Brief: Below are several records. Retype exactly those lines running from the one with "Biochemist: What happens" through the one with "Structural biologist: That", end lines included, and no others.
╭─ Records provided
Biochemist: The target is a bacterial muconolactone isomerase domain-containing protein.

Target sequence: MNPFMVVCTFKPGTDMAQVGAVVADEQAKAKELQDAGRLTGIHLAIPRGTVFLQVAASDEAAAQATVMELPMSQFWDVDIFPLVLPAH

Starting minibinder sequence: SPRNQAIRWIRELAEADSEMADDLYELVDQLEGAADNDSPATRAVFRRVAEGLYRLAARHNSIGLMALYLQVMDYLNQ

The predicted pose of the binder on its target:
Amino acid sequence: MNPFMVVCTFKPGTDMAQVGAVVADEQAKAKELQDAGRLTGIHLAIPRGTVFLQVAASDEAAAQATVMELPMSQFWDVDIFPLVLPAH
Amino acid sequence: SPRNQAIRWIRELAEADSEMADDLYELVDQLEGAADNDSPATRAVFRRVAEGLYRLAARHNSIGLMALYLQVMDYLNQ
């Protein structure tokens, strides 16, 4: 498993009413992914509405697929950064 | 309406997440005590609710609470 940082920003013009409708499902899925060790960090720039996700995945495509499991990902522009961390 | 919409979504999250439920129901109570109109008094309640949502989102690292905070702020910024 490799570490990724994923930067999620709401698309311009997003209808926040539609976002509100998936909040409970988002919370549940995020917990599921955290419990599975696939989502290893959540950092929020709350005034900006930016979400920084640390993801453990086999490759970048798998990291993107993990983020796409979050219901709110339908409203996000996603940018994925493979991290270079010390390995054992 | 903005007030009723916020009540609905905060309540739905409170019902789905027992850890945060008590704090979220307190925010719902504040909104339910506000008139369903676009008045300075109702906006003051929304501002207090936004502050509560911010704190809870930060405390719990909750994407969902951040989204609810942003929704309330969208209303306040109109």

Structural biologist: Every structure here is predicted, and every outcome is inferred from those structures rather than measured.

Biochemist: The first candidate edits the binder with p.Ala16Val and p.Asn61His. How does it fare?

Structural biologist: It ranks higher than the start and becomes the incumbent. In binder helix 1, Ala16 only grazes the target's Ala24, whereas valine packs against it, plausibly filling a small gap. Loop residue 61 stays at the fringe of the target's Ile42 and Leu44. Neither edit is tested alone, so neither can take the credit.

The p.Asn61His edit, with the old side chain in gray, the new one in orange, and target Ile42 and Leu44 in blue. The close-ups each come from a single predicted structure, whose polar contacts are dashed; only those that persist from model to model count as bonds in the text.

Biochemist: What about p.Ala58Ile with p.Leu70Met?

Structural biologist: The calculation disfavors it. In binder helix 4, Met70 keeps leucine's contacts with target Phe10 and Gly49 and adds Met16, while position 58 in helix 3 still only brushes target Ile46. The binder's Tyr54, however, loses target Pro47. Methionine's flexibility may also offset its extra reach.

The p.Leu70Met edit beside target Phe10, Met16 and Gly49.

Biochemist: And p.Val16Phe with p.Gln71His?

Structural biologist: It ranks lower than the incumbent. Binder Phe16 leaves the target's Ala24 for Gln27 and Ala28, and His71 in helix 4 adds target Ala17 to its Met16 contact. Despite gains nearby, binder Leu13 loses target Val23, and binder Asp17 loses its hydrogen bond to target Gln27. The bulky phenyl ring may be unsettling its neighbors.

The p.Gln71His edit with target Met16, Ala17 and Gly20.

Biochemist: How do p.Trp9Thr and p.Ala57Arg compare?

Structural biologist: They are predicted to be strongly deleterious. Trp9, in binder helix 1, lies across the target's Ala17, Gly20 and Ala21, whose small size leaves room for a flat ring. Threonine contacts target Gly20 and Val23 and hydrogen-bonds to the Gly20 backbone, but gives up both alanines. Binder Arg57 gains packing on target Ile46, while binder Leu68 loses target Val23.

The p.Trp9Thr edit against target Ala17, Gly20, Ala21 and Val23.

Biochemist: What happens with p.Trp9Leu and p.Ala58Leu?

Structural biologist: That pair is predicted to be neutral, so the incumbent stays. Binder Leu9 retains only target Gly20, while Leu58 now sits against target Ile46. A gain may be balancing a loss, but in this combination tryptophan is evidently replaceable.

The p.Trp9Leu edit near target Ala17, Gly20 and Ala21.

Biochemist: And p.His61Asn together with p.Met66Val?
╰─
Solution for this problem:
Biochemist: What happens with p.Trp9Leu and p.Ala58Leu?

Structural biologist: That pair is predicted to be neutral, so the incumbent stays. Binder Leu9 retains only target Gly20, while Leu58 now sits against target Ile46. A gain may be balancing a loss, but in this combination tryptophan is evidently replaceable.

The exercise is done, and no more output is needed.